Try understanding how things work before accusing people of "stealing"
and being "greedy."
PG texts are completely free. No rights reserved, no nothing.
The PG TRADEMARK ("Project Gutenberg") is not free. If you create a
CD with PG's trademark all over it, you are required to pay licensing fees for
that trademark. If, however, you strip the PG trademark, you can do anything
you want with those texts.
The reason is basically two-fold.
1) PG does need a revenue stream to maintain is admittedly frugal operations.
(In reality, the licensing accounts for almost nothing in revenue. Hence, the
greedy quote is particularly laughable.)
2) (And more important, imo) PG has to defend its trademark and good name. If
you are putting together a DVD of texts, but somehow do a flat out terrible job
(ie, half the files on the DVD are corrupted), and PG's trademark is all over
the place, we look bad. PG itself is getting tarnished by actions outside our
control. By putting licensing over the trademark in place, it gives us *some*
control over the content that bears our name.
Josh
----- Original Message -----
From: Juhana Sadeharju <kouhia@nic.funet.fi>
Date: Thu, 2 Sep 2004 15:09:12 +0300
To: gutvol-d@lists.pglaf.org
Subject: [gutvol-d] Re: unauthorized PG venders
On Wed, 25 Aug 2004, Greg Newby wrote:
On Wed, Aug 25, 2004 at 02:34:06PM -0500, Aaron Cannon wrote:
Just found the following link on google. Is this permitted? I was under
the impression that the DVD was not supposed to be sold.
http://www.baccarat-instructions.com/items/6913444126.html
Resale for the DVD (unlike the CD) is not explicitly
prohibited.
He needs to pay trademark royalties, however, and to
my knowledge has not done so.
Sometimes Michael likes to go after such trademark infringers.
So, what is this CD and DVD thing? I have never ended up to such issues
with GNU software. What one should do when releasing PG etexts on CDs or
DVDs? Pay royalties? How much? Why the permission to use PG trademark
is not cost-free? Are people being greedy here?
Would it be enough to remove every reference to Project Gutenberg?
Yet again: Are the PG etexts free (in GNU like sense) or public domain?
Who has copyrights to the etexts in the PG archives?
I have a solution: Lets move all etexts to my project Truly Free Etexts.
Then everyone can do anything with them, burn to CDs and DVDs and sell
and re-sell them. The etexts would last forever and nobody can take the
joy away -- this is what happens with GNU software.

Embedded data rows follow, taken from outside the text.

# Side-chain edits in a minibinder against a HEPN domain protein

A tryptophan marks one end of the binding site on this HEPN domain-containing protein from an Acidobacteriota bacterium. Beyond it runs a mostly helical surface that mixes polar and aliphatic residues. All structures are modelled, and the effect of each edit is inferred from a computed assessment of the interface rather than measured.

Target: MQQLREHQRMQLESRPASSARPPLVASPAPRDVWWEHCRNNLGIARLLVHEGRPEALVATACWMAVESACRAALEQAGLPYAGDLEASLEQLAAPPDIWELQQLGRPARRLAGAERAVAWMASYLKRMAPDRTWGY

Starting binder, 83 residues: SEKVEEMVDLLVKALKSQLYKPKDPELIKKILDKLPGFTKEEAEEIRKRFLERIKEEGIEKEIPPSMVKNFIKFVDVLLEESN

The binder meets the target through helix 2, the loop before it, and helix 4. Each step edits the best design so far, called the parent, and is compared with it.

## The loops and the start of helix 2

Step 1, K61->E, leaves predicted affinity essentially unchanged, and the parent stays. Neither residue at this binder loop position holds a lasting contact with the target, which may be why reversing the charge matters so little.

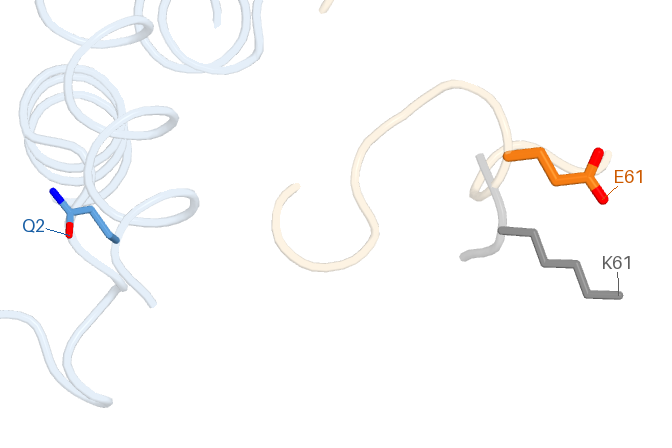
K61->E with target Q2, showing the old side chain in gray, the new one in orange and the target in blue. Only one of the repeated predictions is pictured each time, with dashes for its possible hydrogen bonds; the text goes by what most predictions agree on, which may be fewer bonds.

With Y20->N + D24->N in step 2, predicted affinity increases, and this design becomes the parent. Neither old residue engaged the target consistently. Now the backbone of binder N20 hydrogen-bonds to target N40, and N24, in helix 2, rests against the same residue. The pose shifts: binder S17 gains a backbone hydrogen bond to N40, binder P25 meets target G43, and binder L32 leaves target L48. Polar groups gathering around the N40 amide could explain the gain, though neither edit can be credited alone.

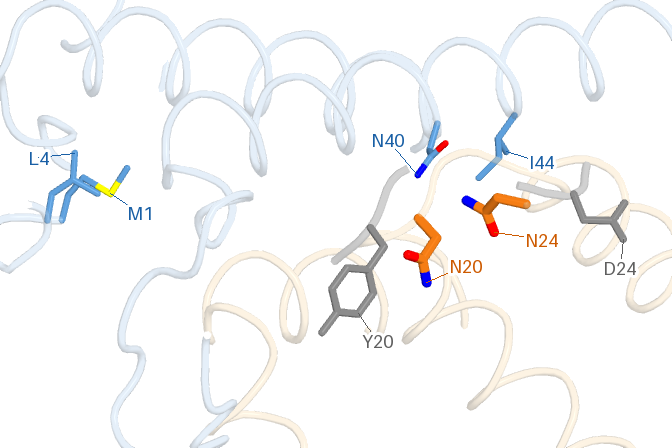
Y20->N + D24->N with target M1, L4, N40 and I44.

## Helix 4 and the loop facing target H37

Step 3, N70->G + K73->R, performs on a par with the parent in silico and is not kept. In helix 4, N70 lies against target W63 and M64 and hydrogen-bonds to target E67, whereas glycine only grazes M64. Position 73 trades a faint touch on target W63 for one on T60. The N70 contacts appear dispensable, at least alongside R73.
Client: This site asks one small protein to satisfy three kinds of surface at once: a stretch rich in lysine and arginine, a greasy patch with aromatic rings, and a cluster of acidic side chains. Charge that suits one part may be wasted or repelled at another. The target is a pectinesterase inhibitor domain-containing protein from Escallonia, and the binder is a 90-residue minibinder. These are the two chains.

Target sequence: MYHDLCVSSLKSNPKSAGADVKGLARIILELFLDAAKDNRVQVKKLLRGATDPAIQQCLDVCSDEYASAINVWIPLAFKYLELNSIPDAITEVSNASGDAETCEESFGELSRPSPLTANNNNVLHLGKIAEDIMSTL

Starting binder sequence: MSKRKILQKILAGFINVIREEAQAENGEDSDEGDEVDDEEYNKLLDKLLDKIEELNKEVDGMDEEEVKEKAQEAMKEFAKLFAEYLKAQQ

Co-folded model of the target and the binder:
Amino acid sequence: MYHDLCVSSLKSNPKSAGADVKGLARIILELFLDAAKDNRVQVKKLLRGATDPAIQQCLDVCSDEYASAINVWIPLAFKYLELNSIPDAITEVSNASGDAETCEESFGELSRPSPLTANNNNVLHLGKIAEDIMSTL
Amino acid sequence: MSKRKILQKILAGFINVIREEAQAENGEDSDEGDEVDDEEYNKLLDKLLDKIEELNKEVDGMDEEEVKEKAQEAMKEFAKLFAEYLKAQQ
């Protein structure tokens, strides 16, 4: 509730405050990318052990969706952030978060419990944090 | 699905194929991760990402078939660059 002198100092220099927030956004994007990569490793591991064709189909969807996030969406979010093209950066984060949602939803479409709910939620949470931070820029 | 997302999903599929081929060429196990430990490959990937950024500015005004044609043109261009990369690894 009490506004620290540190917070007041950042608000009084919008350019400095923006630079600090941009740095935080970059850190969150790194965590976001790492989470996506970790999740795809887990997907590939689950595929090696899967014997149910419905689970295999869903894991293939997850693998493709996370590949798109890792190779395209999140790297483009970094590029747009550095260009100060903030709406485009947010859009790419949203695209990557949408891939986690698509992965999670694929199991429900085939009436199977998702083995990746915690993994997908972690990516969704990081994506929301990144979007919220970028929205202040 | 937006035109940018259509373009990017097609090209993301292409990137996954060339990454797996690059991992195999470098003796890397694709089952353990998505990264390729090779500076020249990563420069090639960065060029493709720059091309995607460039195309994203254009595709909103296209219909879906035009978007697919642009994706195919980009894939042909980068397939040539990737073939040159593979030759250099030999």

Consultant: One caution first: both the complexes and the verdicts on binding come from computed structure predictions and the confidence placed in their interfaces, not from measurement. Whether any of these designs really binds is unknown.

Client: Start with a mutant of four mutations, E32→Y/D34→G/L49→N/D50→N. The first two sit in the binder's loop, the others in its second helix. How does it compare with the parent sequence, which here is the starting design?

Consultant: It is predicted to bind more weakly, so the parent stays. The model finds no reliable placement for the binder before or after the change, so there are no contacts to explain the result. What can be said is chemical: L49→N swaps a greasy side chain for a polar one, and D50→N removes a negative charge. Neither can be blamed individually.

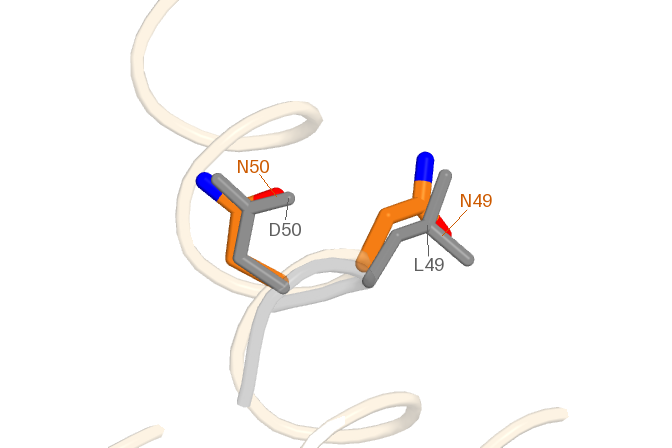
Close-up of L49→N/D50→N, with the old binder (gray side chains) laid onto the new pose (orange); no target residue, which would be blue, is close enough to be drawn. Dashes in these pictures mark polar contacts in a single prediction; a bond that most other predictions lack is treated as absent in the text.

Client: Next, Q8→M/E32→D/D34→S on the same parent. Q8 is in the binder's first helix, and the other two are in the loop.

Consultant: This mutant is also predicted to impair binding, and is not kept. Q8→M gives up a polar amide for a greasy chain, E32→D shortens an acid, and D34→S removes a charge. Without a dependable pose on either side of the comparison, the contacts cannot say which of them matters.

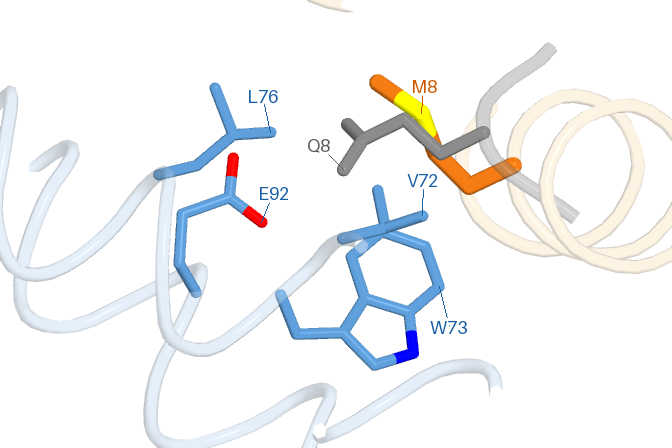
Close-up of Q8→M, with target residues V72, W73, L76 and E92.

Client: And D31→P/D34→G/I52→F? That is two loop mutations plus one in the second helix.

Of course, people should check twice to where contribute etexts.
Apparently PG has not been the best place in terms of freedom.
(Websites have re-copyrighted the PG etexts, and PG persons have
started their own business, PG2, with other's contributions.)
I would like to remind that it is great gift that old texts
goes to public domain. Lets not abuse this gift. Keep them in
public domain and spread the good word.